Peringkat kesehatan bank menurun ke level 3, 4 atau 5 selama tiga periode penilaian berturut-turut.

Seorang pemegang saham di atas ambang batas secara sukarela menjual sahamnya kepada pihak lain.

Pada saat terjadinya salah satu peristiwa di atas, bank harus menyesuaikan komposisi kepemilikan
sahamnya agar sesuai dengan batasan kepemilikan saham berdasarkan Peraturan Kepemilikan Saham
Bank.

Peringkat Kesehatan Bank

Bank wajib melakukan penilaian Tingkat Kesehatan Bank secara individual dengan menggunakan
pendekatan risiko (Risk-based Bank Rating) dengan cakupan penilaian terhadap faktorfaktor sebagai
berikut:

a. Profil risiko (risk profile)


b. Good Corporate Governance (GCG);
c. Rentabilitas (earnings); dan
d.
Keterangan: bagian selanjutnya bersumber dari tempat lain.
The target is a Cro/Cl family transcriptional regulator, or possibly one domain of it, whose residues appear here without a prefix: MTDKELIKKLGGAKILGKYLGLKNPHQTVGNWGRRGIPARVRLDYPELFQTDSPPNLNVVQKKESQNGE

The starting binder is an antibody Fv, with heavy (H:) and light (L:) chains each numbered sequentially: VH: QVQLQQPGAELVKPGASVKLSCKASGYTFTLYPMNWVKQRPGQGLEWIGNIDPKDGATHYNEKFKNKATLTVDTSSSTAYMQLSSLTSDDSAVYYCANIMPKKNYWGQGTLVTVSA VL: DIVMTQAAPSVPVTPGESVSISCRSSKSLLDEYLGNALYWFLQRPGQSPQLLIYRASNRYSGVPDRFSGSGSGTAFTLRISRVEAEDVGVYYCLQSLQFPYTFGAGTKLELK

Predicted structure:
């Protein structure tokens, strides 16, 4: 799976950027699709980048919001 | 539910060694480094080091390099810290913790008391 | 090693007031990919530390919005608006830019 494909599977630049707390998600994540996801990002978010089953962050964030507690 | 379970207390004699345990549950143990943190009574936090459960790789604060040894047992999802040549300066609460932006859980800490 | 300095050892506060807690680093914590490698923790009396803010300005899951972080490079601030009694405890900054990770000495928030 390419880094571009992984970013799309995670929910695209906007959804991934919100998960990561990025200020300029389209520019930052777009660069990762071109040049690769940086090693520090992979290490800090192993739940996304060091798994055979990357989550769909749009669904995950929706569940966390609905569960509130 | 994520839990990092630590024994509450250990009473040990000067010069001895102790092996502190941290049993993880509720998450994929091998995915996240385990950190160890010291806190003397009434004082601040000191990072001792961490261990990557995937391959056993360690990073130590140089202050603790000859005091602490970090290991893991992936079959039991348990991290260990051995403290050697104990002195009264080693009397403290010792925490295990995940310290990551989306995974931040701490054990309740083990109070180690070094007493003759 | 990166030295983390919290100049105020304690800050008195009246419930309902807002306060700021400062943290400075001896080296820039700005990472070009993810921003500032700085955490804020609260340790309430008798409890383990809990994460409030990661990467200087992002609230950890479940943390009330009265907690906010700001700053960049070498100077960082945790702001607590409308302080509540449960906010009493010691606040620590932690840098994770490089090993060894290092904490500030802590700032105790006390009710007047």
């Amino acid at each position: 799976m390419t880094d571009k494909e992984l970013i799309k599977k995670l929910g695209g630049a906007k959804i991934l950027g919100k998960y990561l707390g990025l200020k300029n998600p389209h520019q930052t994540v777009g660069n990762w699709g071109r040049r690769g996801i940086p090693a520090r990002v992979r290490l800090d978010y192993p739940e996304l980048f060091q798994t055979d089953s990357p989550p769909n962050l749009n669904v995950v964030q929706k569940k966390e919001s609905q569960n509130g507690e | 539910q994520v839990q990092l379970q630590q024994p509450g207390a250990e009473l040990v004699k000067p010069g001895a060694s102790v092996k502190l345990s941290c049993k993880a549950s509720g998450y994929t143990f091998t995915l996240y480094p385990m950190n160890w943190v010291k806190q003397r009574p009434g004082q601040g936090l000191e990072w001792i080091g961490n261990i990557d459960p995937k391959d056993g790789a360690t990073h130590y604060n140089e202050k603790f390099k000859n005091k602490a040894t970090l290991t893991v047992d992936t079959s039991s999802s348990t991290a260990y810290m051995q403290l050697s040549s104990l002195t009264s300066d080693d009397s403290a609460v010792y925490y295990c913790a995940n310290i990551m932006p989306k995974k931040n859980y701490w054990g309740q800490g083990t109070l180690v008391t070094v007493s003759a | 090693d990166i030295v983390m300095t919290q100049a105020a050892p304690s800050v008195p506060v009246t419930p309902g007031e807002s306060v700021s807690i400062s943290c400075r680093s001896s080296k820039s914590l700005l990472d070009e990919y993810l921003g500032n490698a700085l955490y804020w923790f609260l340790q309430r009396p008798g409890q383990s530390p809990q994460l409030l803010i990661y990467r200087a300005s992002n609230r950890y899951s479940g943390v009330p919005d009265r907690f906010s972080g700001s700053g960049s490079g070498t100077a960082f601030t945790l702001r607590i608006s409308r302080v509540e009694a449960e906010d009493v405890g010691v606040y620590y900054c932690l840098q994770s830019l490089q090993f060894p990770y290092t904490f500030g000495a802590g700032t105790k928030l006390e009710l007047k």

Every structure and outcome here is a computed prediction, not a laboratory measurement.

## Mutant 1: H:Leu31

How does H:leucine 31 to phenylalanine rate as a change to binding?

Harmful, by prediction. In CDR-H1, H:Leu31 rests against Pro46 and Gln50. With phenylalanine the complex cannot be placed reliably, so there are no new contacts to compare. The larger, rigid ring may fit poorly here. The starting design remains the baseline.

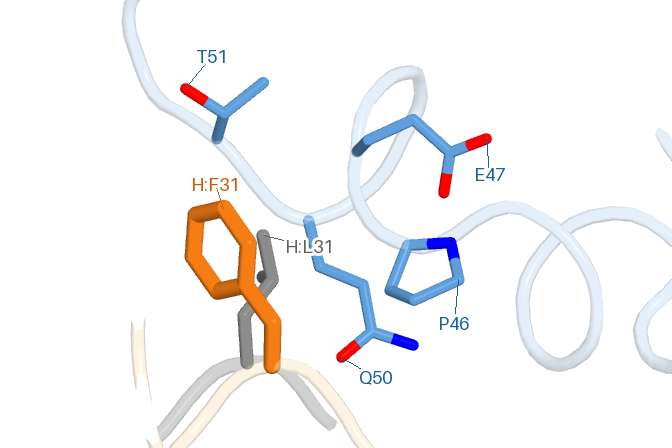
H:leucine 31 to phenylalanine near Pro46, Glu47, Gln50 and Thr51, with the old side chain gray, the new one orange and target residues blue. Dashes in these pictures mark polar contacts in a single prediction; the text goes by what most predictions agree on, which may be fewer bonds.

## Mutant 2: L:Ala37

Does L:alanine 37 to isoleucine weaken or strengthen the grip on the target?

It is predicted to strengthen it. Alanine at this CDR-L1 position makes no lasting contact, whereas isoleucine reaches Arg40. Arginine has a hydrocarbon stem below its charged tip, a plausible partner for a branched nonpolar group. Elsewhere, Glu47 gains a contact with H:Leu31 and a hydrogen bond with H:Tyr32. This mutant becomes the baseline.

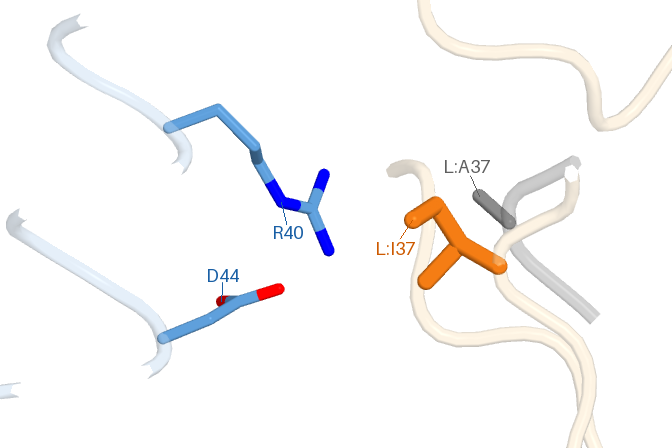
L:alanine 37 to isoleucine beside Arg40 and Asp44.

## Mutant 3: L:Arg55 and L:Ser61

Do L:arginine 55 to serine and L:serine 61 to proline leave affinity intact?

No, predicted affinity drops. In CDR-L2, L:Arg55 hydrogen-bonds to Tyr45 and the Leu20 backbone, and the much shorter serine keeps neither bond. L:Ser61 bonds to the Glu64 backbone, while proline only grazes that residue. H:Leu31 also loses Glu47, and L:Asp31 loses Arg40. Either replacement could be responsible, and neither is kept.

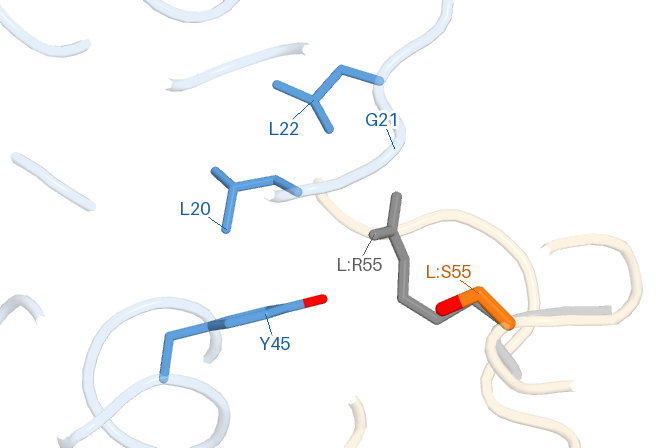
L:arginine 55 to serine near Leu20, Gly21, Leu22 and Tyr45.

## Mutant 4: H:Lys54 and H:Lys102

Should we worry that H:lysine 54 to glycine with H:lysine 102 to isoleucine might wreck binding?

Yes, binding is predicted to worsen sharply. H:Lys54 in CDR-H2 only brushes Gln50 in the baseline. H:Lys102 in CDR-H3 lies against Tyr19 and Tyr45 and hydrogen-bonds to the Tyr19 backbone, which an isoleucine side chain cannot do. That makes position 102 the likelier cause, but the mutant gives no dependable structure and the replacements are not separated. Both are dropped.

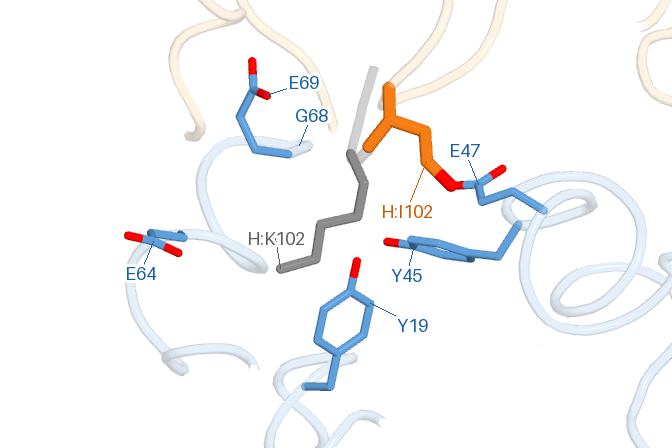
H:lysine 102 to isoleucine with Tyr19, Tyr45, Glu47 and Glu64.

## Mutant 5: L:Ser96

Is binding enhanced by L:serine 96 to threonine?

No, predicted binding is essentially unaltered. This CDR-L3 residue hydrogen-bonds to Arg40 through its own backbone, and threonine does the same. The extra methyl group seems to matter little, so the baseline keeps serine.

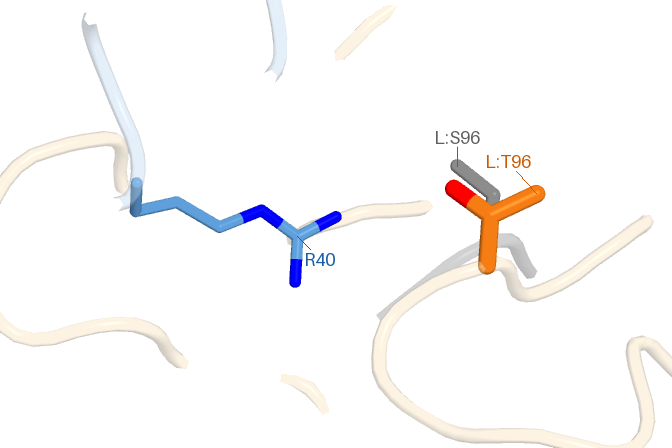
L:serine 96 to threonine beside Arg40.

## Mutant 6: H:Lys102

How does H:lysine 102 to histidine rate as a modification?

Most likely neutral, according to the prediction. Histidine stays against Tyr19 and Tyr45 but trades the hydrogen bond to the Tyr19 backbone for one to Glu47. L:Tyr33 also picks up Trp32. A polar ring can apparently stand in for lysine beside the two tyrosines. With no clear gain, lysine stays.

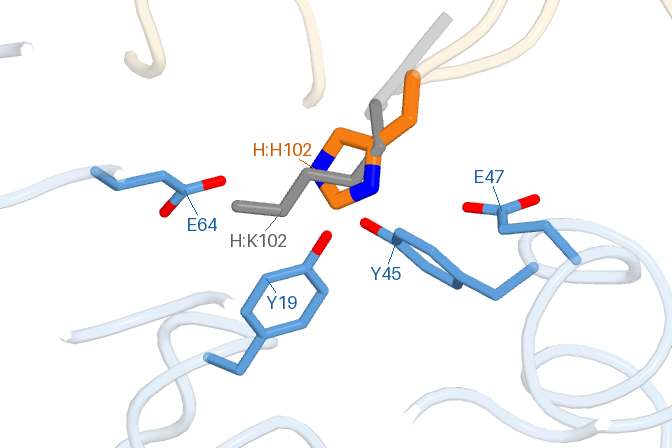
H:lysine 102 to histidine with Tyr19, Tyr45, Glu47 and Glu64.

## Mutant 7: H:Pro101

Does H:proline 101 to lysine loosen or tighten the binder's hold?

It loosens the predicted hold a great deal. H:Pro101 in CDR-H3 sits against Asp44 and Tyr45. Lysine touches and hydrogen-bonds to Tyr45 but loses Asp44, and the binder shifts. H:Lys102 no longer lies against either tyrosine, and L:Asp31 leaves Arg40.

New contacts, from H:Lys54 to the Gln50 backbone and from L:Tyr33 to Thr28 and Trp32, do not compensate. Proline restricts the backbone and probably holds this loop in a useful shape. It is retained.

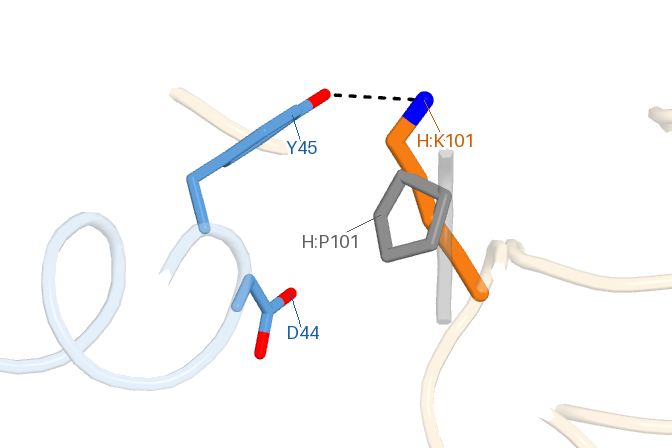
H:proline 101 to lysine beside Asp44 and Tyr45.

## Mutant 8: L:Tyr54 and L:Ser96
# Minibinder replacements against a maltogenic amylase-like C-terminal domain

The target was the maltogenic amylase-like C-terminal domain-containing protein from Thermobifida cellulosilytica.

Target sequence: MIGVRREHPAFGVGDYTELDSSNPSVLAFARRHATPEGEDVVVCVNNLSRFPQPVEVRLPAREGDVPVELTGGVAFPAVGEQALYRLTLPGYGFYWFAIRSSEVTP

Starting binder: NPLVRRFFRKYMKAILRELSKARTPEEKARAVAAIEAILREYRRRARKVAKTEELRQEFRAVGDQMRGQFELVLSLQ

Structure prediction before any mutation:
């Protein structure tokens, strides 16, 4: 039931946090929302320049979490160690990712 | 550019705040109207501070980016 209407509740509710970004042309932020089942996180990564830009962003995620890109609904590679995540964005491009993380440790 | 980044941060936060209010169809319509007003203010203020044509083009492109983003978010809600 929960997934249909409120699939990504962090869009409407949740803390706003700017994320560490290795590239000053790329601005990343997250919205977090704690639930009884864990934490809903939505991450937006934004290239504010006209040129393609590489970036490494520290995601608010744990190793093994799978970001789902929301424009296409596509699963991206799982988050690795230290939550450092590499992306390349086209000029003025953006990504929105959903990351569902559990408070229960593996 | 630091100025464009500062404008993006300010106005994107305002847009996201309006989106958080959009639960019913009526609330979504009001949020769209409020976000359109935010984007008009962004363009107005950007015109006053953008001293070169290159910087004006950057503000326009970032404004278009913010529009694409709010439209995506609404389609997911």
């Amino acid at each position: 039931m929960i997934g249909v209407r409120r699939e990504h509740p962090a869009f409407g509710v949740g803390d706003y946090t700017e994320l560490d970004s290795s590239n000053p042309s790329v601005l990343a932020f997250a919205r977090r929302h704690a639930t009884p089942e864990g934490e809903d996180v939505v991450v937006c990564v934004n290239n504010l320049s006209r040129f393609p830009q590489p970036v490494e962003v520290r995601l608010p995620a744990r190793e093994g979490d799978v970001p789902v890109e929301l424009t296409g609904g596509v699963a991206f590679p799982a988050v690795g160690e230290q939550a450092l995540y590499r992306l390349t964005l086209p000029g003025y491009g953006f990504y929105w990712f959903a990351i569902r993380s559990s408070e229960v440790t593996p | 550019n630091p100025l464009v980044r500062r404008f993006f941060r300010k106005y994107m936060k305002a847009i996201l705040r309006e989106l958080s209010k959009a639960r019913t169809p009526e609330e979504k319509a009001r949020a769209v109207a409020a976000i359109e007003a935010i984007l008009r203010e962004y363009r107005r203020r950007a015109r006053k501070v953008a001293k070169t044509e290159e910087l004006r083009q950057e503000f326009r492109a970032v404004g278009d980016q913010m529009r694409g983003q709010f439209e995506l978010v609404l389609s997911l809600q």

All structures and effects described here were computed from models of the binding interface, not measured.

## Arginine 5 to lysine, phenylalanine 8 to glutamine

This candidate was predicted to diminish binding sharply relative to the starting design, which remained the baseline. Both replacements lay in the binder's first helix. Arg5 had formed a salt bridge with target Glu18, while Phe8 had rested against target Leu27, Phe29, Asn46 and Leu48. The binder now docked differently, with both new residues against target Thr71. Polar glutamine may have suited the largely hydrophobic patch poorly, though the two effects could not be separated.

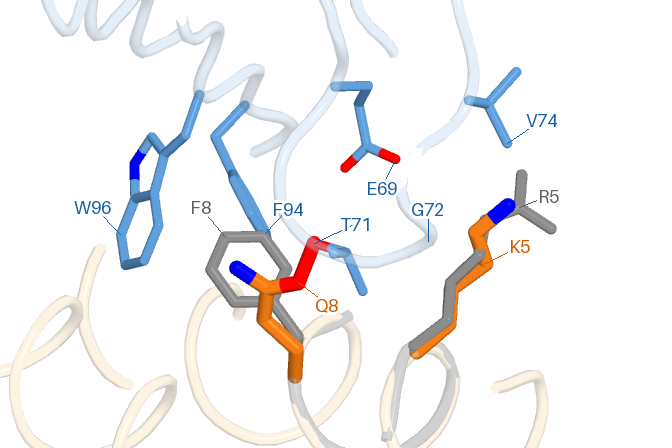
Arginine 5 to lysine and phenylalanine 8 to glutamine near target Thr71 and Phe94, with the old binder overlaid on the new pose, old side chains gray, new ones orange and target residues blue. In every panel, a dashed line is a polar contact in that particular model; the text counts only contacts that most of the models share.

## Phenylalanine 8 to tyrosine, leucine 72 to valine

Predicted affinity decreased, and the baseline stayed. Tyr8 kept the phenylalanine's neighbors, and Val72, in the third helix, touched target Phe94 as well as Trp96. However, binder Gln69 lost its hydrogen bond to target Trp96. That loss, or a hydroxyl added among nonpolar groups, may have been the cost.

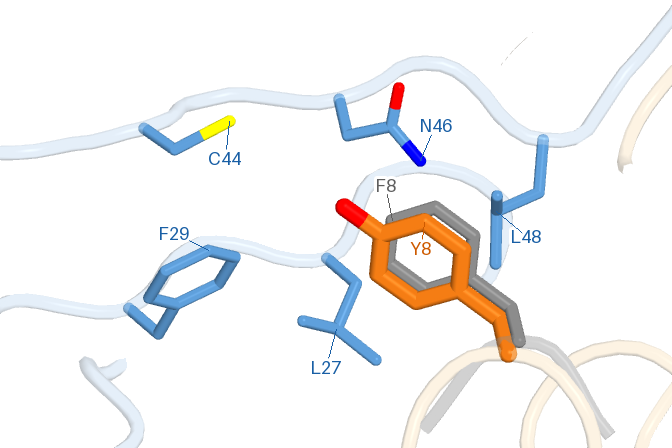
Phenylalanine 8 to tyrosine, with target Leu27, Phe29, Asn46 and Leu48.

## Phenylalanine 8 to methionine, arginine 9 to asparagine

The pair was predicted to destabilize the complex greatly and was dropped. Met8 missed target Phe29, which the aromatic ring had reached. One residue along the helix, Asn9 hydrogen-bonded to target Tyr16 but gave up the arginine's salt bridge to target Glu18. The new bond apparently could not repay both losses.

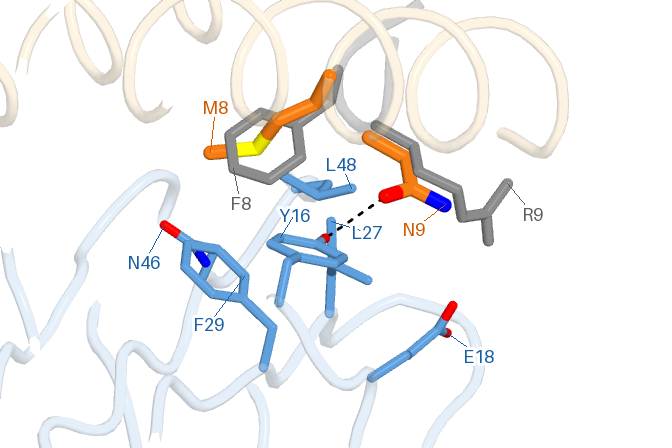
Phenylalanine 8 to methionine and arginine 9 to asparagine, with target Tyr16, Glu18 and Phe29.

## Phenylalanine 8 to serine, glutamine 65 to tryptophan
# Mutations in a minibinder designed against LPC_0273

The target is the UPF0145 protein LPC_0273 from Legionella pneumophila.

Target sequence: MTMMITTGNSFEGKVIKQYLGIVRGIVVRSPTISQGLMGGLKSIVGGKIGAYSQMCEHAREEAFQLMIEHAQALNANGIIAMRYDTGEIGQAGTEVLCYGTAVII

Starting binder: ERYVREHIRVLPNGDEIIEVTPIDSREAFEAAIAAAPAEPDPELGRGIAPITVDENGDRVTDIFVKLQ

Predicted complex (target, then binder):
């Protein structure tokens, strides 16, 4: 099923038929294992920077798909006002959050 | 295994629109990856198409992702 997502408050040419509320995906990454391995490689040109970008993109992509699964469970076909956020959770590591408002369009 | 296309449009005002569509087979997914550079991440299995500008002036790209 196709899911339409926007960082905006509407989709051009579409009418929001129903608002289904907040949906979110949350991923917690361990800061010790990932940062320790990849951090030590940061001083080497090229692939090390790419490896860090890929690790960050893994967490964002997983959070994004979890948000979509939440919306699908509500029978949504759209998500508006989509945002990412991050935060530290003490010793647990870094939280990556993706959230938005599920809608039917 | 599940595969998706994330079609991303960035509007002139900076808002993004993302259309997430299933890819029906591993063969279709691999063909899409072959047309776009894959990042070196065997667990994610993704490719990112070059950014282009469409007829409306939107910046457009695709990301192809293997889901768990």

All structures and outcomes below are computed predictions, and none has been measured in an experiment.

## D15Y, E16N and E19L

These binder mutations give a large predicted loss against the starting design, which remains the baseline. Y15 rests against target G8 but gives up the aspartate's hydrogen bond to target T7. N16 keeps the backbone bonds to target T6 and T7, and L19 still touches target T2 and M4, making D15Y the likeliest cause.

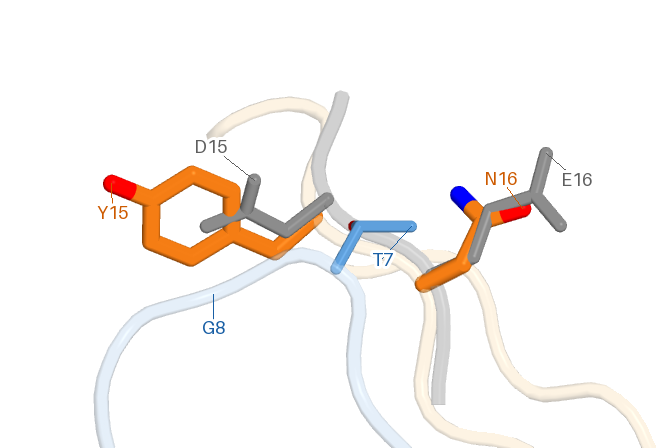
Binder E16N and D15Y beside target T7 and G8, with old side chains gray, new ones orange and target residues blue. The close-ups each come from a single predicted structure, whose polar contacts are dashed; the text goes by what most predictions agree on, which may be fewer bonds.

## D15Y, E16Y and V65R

Permodalan (capital).

Peringkat Kesehatan bank dijabarkan sebagai berikut:

Peringkat Komposit 1 (PK-1), mencerminkan kondisi Bank yang secara umum sangat sehat sehingga
dinilai sangat mampu menghadapi pengaruh negatif yang signifikan dari perubahan kondisi bisnis dan
faktor eksternal lainnya.

Peringkat Komposit 2 (PK-2), mencerminkan kondisi Bank yang secara umum sehat sehingga dinilai
mampu menghadapi pengaruh negatif yang signifikan dari perubahan kondisi bisnis dan faktor eksternal
lainnya.

Peringkat Komposit 3 (PK-3), mencerminkan kondisi Bank yang secara umum cukup sehat sehingga
dinilai cukup mampu menghadapi pengaruh negatif yang signifikan dari perubahan kondisi bisnis dan
faktor eksternal lainnya.
Peringkat Komposit 4 (PK-4), mencerminkan kondisi Bank yang secara umum kurang sehat sehingga
dinilai kurang mampu menghadapi pengaruh negatif yang signifikan dari perubahan kondisi bisnis dan
faktor eksternal lainnya.

Peringkat Komposit 5 (PK-5), mencerminkan kondisi Bank yang secara umum tidak sehat sehingga dinilai
tidak mampu menghadapi pengaruh negatif yang signifikan dari perubahan kondisi bisnis dan faktor
eksternal lainnya/

Kewajiban Penyedian Modal Minimum bedasarkan Profil Risiko Bagi Bank Umum

Bank wajib menyediakan modal minimum sesuai profil risiko

Bank Umum harus memiliki modal minimal:

(a) 8% dari aset tertimbang menurut risiko: peringkat profil risiko 1.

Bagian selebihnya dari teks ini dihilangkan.